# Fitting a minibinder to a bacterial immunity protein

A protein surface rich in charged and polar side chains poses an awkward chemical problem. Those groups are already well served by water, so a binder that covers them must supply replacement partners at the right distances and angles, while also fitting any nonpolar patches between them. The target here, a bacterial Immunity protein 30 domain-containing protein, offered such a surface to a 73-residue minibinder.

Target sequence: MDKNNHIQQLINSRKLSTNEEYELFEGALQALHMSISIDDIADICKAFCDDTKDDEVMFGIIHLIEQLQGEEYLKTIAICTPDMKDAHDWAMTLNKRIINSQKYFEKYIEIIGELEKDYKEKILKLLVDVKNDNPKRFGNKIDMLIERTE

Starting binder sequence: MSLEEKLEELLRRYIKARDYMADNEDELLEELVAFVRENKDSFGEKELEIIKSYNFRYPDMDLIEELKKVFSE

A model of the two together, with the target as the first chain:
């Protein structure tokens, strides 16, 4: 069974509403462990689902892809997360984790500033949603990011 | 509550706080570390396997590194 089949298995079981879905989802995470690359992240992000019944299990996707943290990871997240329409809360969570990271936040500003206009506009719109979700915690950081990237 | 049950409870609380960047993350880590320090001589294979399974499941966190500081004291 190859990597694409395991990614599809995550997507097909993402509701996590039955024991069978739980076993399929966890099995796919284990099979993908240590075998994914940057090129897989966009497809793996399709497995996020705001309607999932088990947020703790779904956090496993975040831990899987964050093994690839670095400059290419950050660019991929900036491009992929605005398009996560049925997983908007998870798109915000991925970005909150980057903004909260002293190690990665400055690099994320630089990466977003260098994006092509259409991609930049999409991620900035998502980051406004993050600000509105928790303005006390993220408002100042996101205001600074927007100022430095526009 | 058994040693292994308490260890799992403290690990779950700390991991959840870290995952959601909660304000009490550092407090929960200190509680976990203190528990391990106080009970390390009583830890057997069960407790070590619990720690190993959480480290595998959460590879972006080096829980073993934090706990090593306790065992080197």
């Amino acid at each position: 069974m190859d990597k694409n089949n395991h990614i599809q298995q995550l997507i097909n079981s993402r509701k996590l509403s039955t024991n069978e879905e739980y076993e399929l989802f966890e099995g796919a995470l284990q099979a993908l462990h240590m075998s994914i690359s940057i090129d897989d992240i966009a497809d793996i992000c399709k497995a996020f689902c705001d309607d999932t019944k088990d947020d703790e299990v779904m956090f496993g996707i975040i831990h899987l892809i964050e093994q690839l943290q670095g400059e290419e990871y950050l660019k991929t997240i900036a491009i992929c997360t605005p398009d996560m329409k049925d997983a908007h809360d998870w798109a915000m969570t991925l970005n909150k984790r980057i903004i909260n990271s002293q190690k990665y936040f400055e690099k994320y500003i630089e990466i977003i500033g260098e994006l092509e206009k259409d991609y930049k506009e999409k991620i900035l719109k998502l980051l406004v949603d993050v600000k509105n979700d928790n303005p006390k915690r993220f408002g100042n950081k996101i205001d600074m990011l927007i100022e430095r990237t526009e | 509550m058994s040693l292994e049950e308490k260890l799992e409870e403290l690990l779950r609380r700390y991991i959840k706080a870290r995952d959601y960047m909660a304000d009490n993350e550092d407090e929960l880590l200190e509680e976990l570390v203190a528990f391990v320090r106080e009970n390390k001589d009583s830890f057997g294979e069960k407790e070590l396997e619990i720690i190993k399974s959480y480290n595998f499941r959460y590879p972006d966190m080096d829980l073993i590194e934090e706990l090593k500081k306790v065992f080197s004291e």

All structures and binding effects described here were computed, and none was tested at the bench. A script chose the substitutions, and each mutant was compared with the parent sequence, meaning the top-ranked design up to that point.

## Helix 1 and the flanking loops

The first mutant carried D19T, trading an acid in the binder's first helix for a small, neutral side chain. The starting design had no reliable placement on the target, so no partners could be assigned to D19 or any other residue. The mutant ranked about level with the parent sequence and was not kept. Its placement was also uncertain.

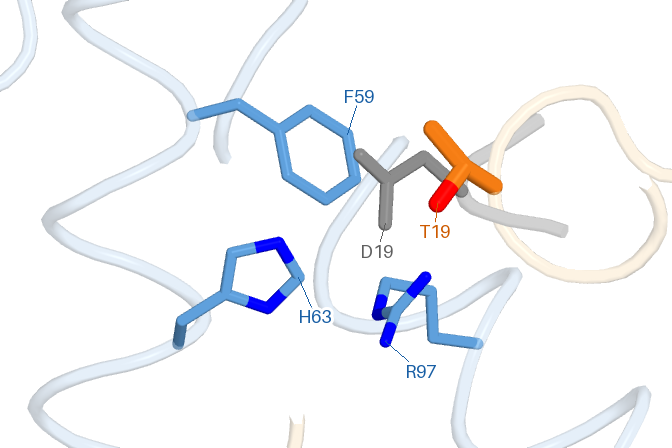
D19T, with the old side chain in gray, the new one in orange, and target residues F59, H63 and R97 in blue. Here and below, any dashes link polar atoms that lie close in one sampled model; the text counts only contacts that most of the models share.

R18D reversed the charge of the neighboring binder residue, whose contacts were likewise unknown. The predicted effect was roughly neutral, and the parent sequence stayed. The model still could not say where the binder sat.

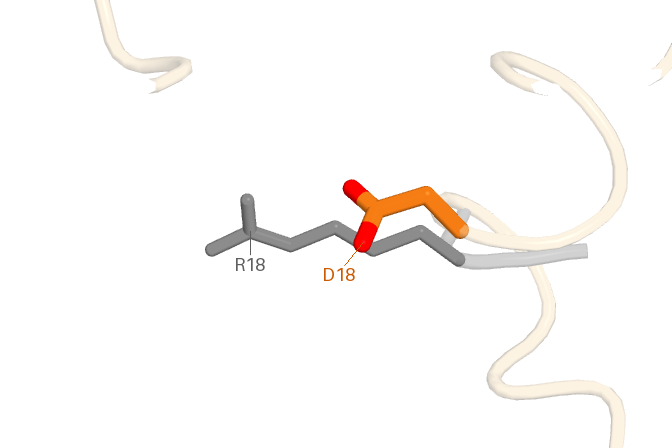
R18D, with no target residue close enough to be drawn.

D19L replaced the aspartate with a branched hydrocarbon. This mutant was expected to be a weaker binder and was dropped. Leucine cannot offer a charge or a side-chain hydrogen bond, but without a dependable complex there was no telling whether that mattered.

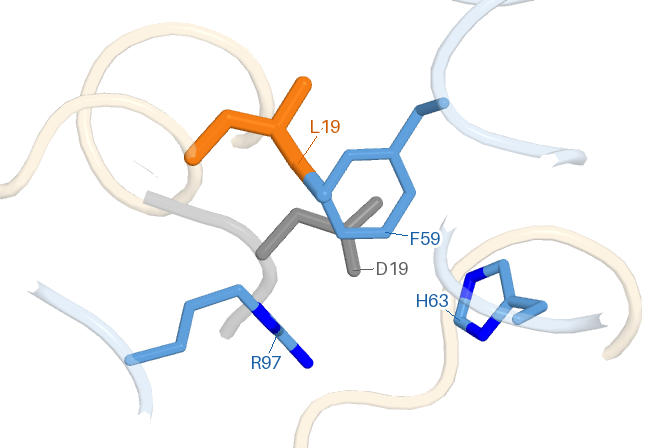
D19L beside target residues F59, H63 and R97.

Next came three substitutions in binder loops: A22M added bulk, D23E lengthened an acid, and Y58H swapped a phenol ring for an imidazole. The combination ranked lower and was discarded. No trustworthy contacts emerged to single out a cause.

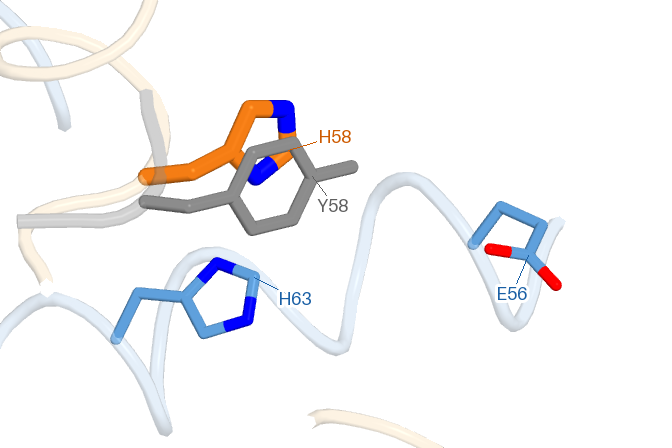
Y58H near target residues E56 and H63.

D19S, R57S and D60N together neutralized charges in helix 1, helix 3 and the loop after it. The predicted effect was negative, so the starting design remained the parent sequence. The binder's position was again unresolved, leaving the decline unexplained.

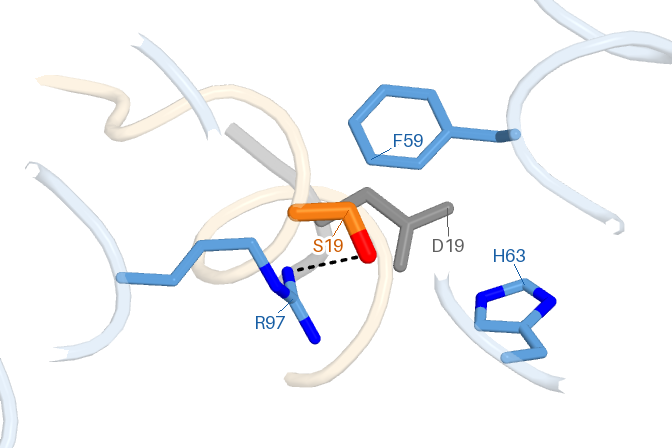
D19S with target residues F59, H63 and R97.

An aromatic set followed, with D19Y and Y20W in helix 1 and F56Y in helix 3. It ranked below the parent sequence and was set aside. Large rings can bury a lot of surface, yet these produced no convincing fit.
▬▬▬▬▬▬▬▬▬▬
* [WORK ORDER]: Starting with the top line, write out all the data above exactly; keep the pictures out.

* [SOLVED EXERCISE]:
# Fitting a minibinder to a bacterial immunity protein

A protein surface rich in charged and polar side chains poses an awkward chemical problem. Those groups are already well served by water, so a binder that covers them must supply replacement partners at the right distances and angles, while also fitting any nonpolar patches between them. The target here, a bacterial Immunity protein 30 domain-containing protein, offered such a surface to a 73-residue minibinder.

Target sequence: MDKNNHIQQLINSRKLSTNEEYELFEGALQALHMSISIDDIADICKAFCDDTKDDEVMFGIIHLIEQLQGEEYLKTIAICTPDMKDAHDWAMTLNKRIINSQKYFEKYIEIIGELEKDYKEKILKLLVDVKNDNPKRFGNKIDMLIERTE

Starting binder sequence: MSLEEKLEELLRRYIKARDYMADNEDELLEELVAFVRENKDSFGEKELEIIKSYNFRYPDMDLIEELKKVFSE

A model of the two together, with the target as the first chain:
């Protein structure tokens, strides 16, 4: 069974509403462990689902892809997360984790500033949603990011 | 509550706080570390396997590194 089949298995079981879905989802995470690359992240992000019944299990996707943290990871997240329409809360969570990271936040500003206009506009719109979700915690950081990237 | 049950409870609380960047993350880590320090001589294979399974499941966190500081004291 190859990597694409395991990614599809995550997507097909993402509701996590039955024991069978739980076993399929966890099995796919284990099979993908240590075998994914940057090129897989966009497809793996399709497995996020705001309607999932088990947020703790779904956090496993975040831990899987964050093994690839670095400059290419950050660019991929900036491009992929605005398009996560049925997983908007998870798109915000991925970005909150980057903004909260002293190690990665400055690099994320630089990466977003260098994006092509259409991609930049999409991620900035998502980051406004993050600000509105928790303005006390993220408002100042996101205001600074927007100022430095526009 | 058994040693292994308490260890799992403290690990779950700390991991959840870290995952959601909660304000009490550092407090929960200190509680976990203190528990391990106080009970390390009583830890057997069960407790070590619990720690190993959480480290595998959460590879972006080096829980073993934090706990090593306790065992080197």
């Amino acid at each position: 069974m190859d990597k694409n089949n395991h990614i599809q298995q995550l997507i097909n079981s993402r509701k996590l509403s039955t024991n069978e879905e739980y076993e399929l989802f966890e099995g796919a995470l284990q099979a993908l462990h240590m075998s994914i690359s940057i090129d897989d992240i966009a497809d793996i992000c399709k497995a996020f689902c705001d309607d999932t019944k088990d947020d703790e299990v779904m956090f496993g996707i975040i831990h899987l892809i964050e093994q690839l943290q670095g400059e290419e990871y950050l660019k991929t997240i900036a491009i992929c997360t605005p398009d996560m329409k049925d997983a908007h809360d998870w798109a915000m969570t991925l970005n909150k984790r980057i903004i909260n990271s002293q190690k990665y936040f400055e690099k994320y500003i630089e990466i977003i500033g260098e994006l092509e206009k259409d991609y930049k506009e999409k991620i900035l719109k998502l980051l406004v949603d993050v600000k509105n979700d928790n303005p006390k915690r993220f408002g100042n950081k996101i205001d600074m990011l927007i100022e430095r990237t526009e | 509550m058994s040693l292994e049950e308490k260890l799992e409870e403290l690990l779950r609380r700390y991991i959840k706080a870290r995952d959601y960047m909660a304000d009490n993350e550092d407090e929960l880590l200190e509680e976990l570390v203190a528990f391990v320090r106080e009970n390390k001589d009583s830890f057997g294979e069960k407790e070590l396997e619990i720690i190993k399974s959480y480290n595998f499941r959460y590879p972006d966190m080096d829980l073993i590194e934090e706990l090593k500081k306790v065992f080197s004291e």

All structures and binding effects described here were computed, and none was tested at the bench. A script chose the substitutions, and each mutant was compared with the parent sequence, meaning the top-ranked design up to that point.

## Helix 1 and the flanking loops

The first mutant carried D19T, trading an acid in the binder's first helix for a small, neutral side chain. The starting design had no reliable placement on the target, so no partners could be assigned to D19 or any other residue. The mutant ranked about level with the parent sequence and was not kept. Its placement was also uncertain.

D19T, with the old side chain in gray, the new one in orange, and target residues F59, H63 and R97 in blue. Here and below, any dashes link polar atoms that lie close in one sampled model; the text counts only contacts that most of the models share.

R18D reversed the charge of the neighboring binder residue, whose contacts were likewise unknown. The predicted effect was roughly neutral, and the parent sequence stayed. The model still could not say where the binder sat.

R18D, with no target residue close enough to be drawn.

D19L replaced the aspartate with a branched hydrocarbon. This mutant was expected to be a weaker binder and was dropped. Leucine cannot offer a charge or a side-chain hydrogen bond, but without a dependable complex there was no telling whether that mattered.

D19L beside target residues F59, H63 and R97.

Next came three substitutions in binder loops: A22M added bulk, D23E lengthened an acid, and Y58H swapped a phenol ring for an imidazole. The combination ranked lower and was discarded. No trustworthy contacts emerged to single out a cause.

Y58H near target residues E56 and H63.

D19S, R57S and D60N together neutralized charges in helix 1, helix 3 and the loop after it. The predicted effect was negative, so the starting design remained the parent sequence. The binder's position was again unresolved, leaving the decline unexplained.

D19S with target residues F59, H63 and R97.

An aromatic set followed, with D19Y and Y20W in helix 1 and F56Y in helix 3. It ranked below the parent sequence and was set aside. Large rings can bury a lot of surface, yet these produced no convincing fit.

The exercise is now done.